食何味最胜,且当属春初早韭,秋末晚菘,初春的头茬韭菜和秋末的大白菜皆是人间美味。
    白菜炒着吃口感清脆,稍微炖着吃则香甜柔嫩,但这些做法仅限于白水在上一世所使用的方式。
    如今看着米氏将大白菜,信手一片一片地扒了下来,放在水盆里浸泡,再看另一边帮着扒玉米的卢鱼,白水不由得心生疑问,这白菜和玉米当真能扯到一起?
    在一旁叼着烟袋,与卢鱼下棋的刘大伯,不小心捕捉到白水狐疑的神色,许是不知道这菜式的吃法,便在一旁解释着这玉米是如何与白菜凑在一起的。
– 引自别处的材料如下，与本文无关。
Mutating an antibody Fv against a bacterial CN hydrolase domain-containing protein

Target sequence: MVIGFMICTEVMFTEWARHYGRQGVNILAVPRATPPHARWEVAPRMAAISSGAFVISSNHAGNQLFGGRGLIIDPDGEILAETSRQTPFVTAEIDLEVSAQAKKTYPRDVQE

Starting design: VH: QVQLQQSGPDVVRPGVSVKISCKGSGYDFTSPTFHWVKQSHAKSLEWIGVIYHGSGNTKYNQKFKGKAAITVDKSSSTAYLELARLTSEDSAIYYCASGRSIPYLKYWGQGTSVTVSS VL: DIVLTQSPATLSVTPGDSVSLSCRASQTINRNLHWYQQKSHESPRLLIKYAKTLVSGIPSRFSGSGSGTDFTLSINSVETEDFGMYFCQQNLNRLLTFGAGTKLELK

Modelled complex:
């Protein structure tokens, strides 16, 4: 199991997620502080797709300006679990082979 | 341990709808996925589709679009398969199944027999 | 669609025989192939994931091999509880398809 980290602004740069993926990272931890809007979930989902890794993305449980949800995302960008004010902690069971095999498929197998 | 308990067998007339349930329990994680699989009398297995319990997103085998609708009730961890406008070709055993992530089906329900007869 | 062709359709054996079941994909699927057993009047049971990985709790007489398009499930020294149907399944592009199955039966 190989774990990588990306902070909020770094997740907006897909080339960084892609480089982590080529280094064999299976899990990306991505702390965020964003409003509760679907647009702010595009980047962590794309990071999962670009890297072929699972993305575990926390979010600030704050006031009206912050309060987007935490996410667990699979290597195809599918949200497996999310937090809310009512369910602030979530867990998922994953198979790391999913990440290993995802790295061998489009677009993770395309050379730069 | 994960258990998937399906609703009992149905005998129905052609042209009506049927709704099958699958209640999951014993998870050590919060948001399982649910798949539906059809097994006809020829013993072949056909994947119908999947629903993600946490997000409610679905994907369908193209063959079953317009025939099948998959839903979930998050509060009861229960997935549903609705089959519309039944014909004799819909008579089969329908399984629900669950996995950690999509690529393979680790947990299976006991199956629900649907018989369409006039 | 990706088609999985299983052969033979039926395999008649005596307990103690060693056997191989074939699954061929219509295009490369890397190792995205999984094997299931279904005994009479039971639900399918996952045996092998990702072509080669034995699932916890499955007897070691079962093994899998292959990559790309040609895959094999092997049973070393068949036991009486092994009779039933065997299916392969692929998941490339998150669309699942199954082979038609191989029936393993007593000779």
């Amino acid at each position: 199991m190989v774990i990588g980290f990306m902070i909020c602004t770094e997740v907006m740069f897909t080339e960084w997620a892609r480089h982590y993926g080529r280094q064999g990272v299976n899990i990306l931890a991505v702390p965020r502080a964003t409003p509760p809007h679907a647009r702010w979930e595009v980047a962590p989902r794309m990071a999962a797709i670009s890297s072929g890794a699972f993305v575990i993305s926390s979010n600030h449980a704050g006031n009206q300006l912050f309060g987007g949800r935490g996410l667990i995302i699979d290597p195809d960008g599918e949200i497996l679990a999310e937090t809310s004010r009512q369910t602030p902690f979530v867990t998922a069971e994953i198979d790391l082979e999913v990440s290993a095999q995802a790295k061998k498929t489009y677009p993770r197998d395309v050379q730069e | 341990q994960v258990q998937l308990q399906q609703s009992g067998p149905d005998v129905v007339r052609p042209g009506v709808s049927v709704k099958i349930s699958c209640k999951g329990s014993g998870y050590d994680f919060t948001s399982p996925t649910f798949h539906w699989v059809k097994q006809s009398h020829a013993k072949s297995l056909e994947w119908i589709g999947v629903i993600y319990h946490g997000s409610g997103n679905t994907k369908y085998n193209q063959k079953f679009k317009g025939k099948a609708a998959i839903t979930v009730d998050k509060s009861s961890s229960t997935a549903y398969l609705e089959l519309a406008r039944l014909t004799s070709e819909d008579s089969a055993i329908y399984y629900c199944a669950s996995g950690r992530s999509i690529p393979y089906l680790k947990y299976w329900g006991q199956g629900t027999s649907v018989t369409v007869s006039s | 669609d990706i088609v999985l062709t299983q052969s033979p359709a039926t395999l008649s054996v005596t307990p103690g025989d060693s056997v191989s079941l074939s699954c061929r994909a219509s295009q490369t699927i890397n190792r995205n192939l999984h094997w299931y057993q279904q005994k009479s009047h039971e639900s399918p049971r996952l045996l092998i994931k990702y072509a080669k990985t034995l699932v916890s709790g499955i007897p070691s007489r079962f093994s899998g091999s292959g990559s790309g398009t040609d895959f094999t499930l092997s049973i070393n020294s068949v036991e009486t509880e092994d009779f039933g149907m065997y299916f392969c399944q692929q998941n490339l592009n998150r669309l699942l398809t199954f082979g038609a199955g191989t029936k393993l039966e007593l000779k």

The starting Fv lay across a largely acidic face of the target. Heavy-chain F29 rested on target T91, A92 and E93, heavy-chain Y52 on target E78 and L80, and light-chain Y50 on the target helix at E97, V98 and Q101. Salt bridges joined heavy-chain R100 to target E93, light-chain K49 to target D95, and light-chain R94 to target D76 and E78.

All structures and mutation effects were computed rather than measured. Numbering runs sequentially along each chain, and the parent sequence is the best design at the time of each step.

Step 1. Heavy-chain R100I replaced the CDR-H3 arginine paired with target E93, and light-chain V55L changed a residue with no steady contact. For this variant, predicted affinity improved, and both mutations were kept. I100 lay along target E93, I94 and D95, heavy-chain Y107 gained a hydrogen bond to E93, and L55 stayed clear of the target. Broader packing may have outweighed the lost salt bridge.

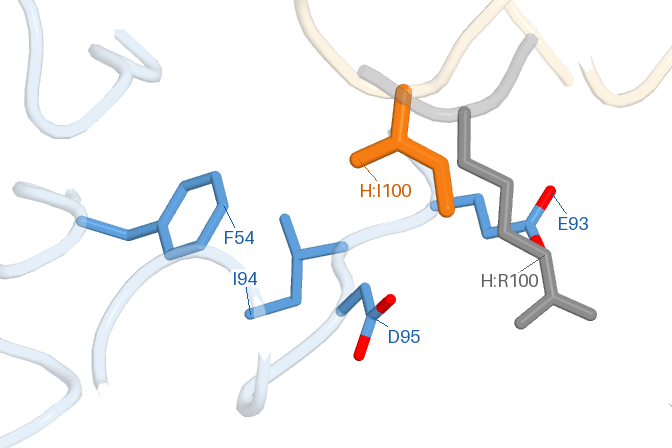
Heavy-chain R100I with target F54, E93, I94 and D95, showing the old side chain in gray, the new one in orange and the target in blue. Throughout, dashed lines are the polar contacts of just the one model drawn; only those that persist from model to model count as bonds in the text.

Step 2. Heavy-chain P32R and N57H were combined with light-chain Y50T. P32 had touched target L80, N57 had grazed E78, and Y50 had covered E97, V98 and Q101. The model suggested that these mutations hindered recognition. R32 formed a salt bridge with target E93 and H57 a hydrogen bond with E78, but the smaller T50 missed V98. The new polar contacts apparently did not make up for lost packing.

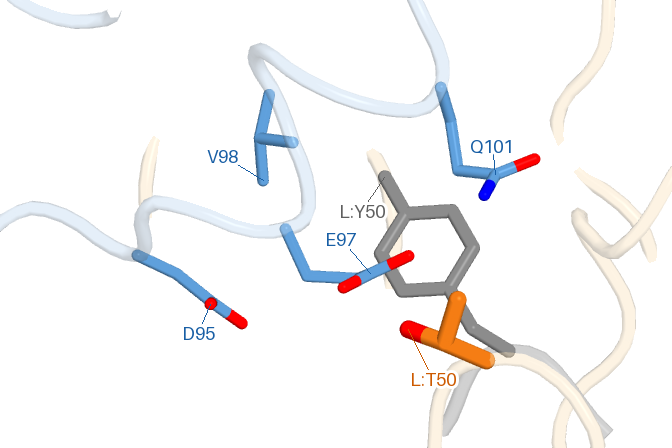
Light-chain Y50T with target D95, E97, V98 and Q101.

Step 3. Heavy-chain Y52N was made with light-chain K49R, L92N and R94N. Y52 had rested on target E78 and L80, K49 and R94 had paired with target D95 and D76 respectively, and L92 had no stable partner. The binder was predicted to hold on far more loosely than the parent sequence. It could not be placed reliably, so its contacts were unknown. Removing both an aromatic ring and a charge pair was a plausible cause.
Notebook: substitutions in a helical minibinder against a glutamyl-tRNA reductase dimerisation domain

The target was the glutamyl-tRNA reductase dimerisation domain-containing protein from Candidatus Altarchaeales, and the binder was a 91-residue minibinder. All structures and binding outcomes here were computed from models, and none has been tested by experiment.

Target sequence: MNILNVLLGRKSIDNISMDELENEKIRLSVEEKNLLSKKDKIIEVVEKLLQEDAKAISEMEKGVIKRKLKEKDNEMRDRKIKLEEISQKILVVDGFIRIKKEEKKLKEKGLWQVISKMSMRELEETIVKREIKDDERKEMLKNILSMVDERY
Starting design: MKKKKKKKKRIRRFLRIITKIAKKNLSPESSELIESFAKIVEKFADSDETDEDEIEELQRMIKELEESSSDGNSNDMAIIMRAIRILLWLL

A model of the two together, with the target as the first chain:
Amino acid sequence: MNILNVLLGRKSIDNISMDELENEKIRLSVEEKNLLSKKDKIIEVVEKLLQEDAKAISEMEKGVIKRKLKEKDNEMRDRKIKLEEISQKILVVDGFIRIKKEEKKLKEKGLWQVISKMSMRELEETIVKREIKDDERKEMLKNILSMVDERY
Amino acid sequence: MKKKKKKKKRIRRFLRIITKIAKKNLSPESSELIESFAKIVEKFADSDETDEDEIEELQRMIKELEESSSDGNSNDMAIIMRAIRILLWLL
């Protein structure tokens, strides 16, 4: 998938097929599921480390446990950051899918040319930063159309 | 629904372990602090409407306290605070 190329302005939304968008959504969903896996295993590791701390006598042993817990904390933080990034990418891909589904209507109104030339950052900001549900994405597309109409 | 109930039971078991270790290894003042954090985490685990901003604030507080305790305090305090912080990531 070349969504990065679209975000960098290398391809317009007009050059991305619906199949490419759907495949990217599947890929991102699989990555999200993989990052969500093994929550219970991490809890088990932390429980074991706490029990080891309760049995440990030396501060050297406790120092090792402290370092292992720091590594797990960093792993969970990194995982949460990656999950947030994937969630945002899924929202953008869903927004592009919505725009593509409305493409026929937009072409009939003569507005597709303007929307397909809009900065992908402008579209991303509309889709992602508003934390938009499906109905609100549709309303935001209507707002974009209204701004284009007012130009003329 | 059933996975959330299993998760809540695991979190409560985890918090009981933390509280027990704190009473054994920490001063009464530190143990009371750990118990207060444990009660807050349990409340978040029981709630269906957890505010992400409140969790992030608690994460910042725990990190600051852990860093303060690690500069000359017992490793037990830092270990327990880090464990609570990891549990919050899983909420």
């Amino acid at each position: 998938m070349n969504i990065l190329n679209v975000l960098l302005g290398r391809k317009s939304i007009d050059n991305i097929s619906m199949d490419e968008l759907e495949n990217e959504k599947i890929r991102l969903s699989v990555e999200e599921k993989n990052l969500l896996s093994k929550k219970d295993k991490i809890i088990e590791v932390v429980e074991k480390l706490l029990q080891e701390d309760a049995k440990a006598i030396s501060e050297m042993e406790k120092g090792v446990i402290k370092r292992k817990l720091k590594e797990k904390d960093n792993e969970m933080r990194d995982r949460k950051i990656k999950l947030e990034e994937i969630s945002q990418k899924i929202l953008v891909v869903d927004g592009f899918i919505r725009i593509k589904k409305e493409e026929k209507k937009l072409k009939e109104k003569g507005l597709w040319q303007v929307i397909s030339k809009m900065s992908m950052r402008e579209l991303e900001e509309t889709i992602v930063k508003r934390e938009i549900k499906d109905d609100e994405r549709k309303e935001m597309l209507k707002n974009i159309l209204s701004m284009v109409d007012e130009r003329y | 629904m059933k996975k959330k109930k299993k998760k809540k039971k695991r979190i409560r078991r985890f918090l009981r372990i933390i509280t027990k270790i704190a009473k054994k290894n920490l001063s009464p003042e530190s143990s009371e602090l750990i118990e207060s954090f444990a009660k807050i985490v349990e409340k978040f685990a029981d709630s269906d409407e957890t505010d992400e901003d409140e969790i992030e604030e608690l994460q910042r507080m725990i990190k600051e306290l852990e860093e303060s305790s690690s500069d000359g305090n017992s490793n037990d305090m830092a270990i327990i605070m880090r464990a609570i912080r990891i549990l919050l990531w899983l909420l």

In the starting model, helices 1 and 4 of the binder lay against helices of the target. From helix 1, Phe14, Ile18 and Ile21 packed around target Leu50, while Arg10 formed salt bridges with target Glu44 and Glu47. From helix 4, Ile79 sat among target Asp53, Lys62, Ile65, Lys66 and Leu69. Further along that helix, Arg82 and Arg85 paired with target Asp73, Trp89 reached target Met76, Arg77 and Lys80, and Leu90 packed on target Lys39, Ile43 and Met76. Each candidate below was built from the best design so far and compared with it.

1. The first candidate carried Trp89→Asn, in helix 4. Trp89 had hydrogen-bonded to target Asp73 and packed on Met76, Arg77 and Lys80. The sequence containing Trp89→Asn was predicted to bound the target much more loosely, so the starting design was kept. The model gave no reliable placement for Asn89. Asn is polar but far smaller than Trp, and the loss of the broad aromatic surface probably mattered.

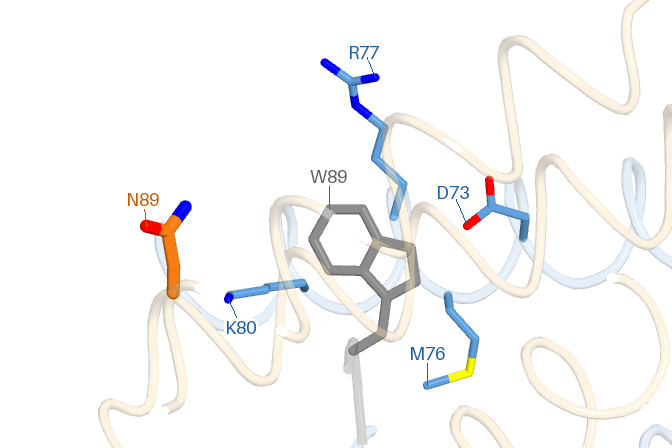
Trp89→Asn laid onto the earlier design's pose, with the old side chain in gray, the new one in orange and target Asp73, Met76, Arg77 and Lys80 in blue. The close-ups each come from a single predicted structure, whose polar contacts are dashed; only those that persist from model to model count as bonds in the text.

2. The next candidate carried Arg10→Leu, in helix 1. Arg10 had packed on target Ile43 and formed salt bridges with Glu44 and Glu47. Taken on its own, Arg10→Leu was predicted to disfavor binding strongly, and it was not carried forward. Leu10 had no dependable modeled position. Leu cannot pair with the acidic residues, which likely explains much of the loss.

    根据刘大伯的话,是最嫩的白菜叶为衣,玉米去须清洗干净,用擦丝板把玉米擦成细末,放入少许精盐与香料,用来引甜,再用已经被水焯软的白菜,包裹成型,放入蒸笼,静候美味。
    吃饭的时候,白水率先接过米氏夹过来的白菜玉米包,在众人的注视下,咬了一口下去,不禁眼前一亮,一种被美味席卷的五官瞬间充满愉悦。
    白菜焯水过后变得软弹无比,吃起来也是清甜润口,再加上香甜玉米的陪衬,不失一种自然甜品,比想象中还要好吃。
    “一想白水就没吃过,就想着做一顿卢鱼小时候爱吃的,卢鱼小时候帮我干完活都会吵着要吃这个。”